O clima quente e seco do Egito não era tão diferente do clima da Mesopotâmia. Todavia, as roupas egípcias, ao tempo dos faraós, eram mais sumárias do que as dos seus contemporâneos mesopotâmicos. Como roupas e complementos sempre foram, são e serão diferenciadores sociais, no Egito elas também cumpriam essa função e ganhavam a conotação de distinção de classes onde nobres e mais privilegiados se diferenciavam em opulência daqueles de classes sociais menos favorecidas materialmente e que, muitas vezes, andavam nus.

Pouca coisa mudou na indumentária egípcia no longo período de apogeu de sua cultura faraônica que durou aproximadamente 3000 anos. Essas mudanças só foram significativas quando ocorreram as invasões de outros povos em seu território, principalmente a dos romanos.

O típico traje da indumentária egípcia era o chanti, uma espécie de tanga masculina e, o kalasíris, a túnica longa que era tanto masculina quanto feminina.

A cor predominante era o branco e a base têxtil era sempre a fibra natural vegetal, especialmente o linho. Todavia, o algodão também se fazia presente. A fibra natural animal era considerada impura e com isso proibida pela religião local.

Essas roupas pareciam ser bem próximas ao corpo, porém, talvez seja o padrão estético da própria arte que dê essa característica à indumentária. Contudo, acredita-se também que essas roupas podiam ser costuradas nas laterais, dando à peça uma elasticidade e maior aproximação ao corpo.

Há também os cones de cera colocados sobre a peruca que com o calor derretiam e untavam o cabelo e a roupa, aderindo o tecido ao corpo.

Um outro hábito comum entre os egípcios era o de raspar a cabeça, visto que o piolho era uma das pragas do Egito e, por questões higiênicas, fazia-se necessário ter os cabelos raspados. O que se vê de cabeleira na iconografia da arte egípcia são perucas, comuns a um primeiro momento como proteção devido ao sol causticante e que mais tarde ganhou a conotação cerimonial e de status social. Essas perucas podiam ser de cabelo natural ou de fibras vegetais, tais como o linho e a palmeira.

Para a dignidade faraônica e sua ostentação era comum o uso do claft, pedaço de tecido amarrado sobre a cabeça e suas laterais emoldurando-lhe a face e, a barba postiça de cerâmica, visto que o pêlo do corpo, juntamente com o cabelo, era raspado.

Como adornos os egípcios usavam brincos, braceletes, colares mais simples e para os nobres, o famoso e requintado peitoral, uma espécie de enorme colar cobrindo o peito e, às vezes, também a parte superior das costas, feito de pedras e metal preciosos além do uso de contas de vidro, visto que os nativos dominavam essa técnica.

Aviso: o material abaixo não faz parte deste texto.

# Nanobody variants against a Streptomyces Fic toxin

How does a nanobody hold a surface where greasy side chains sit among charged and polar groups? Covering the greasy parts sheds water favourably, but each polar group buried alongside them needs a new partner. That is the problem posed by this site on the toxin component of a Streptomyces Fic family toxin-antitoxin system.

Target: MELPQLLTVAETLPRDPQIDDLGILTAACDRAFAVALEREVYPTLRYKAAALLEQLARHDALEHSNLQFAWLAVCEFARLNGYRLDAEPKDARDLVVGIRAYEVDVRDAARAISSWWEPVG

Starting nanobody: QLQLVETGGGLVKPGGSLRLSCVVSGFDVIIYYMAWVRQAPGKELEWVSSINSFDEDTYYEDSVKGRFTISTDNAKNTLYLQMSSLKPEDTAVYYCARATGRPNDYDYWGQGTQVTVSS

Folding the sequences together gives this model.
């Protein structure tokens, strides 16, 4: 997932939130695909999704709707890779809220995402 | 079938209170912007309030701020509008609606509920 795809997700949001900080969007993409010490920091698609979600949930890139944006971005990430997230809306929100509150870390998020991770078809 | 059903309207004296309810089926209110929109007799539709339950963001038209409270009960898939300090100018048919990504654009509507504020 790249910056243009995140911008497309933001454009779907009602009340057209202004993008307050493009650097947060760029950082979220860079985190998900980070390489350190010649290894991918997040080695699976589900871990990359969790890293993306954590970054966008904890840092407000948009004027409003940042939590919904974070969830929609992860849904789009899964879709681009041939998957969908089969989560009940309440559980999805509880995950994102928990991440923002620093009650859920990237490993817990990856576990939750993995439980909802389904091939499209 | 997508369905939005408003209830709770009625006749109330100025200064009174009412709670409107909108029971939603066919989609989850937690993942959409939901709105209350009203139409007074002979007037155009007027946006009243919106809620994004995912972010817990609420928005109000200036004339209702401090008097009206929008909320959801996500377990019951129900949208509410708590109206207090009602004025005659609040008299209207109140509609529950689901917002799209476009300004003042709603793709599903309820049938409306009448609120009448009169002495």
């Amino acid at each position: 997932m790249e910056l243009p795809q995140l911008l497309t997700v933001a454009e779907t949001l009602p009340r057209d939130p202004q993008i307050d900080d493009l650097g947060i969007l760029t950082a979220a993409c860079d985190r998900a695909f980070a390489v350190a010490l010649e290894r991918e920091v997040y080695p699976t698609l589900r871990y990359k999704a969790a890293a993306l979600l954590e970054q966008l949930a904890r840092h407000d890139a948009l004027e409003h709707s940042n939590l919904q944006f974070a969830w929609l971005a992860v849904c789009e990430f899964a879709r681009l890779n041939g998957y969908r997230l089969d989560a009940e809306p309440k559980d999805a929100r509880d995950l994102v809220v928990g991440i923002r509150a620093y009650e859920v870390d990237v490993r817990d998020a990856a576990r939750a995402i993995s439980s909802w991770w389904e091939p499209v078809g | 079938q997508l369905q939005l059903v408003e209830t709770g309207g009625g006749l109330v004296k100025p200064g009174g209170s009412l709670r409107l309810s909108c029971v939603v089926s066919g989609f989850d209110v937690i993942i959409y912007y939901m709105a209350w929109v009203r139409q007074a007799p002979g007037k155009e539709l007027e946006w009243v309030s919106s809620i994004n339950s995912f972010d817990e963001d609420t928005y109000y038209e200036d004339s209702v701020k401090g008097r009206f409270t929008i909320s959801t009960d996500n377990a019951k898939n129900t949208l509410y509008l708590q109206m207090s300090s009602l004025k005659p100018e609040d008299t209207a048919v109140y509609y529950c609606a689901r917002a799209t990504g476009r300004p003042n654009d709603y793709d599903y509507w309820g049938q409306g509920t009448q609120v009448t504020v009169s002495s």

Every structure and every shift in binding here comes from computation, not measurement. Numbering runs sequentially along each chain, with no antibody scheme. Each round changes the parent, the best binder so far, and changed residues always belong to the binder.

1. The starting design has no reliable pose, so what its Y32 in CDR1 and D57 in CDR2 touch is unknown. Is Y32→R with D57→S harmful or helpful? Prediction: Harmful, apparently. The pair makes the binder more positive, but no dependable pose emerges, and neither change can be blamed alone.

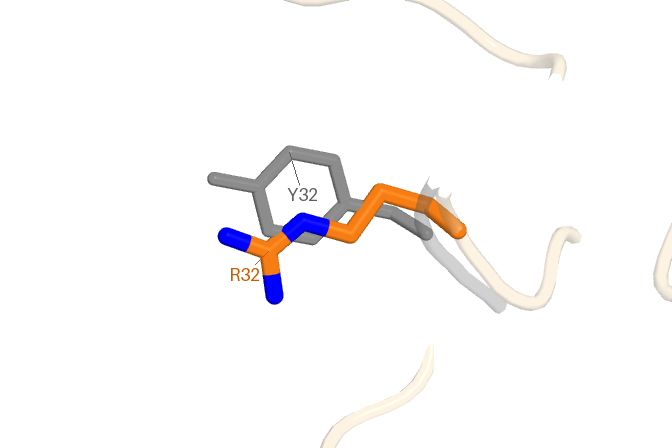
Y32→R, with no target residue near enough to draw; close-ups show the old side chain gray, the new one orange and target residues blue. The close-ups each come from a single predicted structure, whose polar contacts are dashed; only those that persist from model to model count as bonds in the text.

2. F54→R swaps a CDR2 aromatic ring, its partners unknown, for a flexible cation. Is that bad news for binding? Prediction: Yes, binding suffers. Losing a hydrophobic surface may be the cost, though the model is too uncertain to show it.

Para os pés, eram comuns sandálias tipo de dedos feitas em palha trançada para protegê-los da areia escaldante. Todavia, também era hábito andar descalço.


Procure assistir ao filme A Guerra do Fogo, produção canadense/francesa de 1981, com direção de Jean-Jacques Annaud, retrato interessante da vida nas tribos primitivas. Ganhou o Oscar de melhor figurino.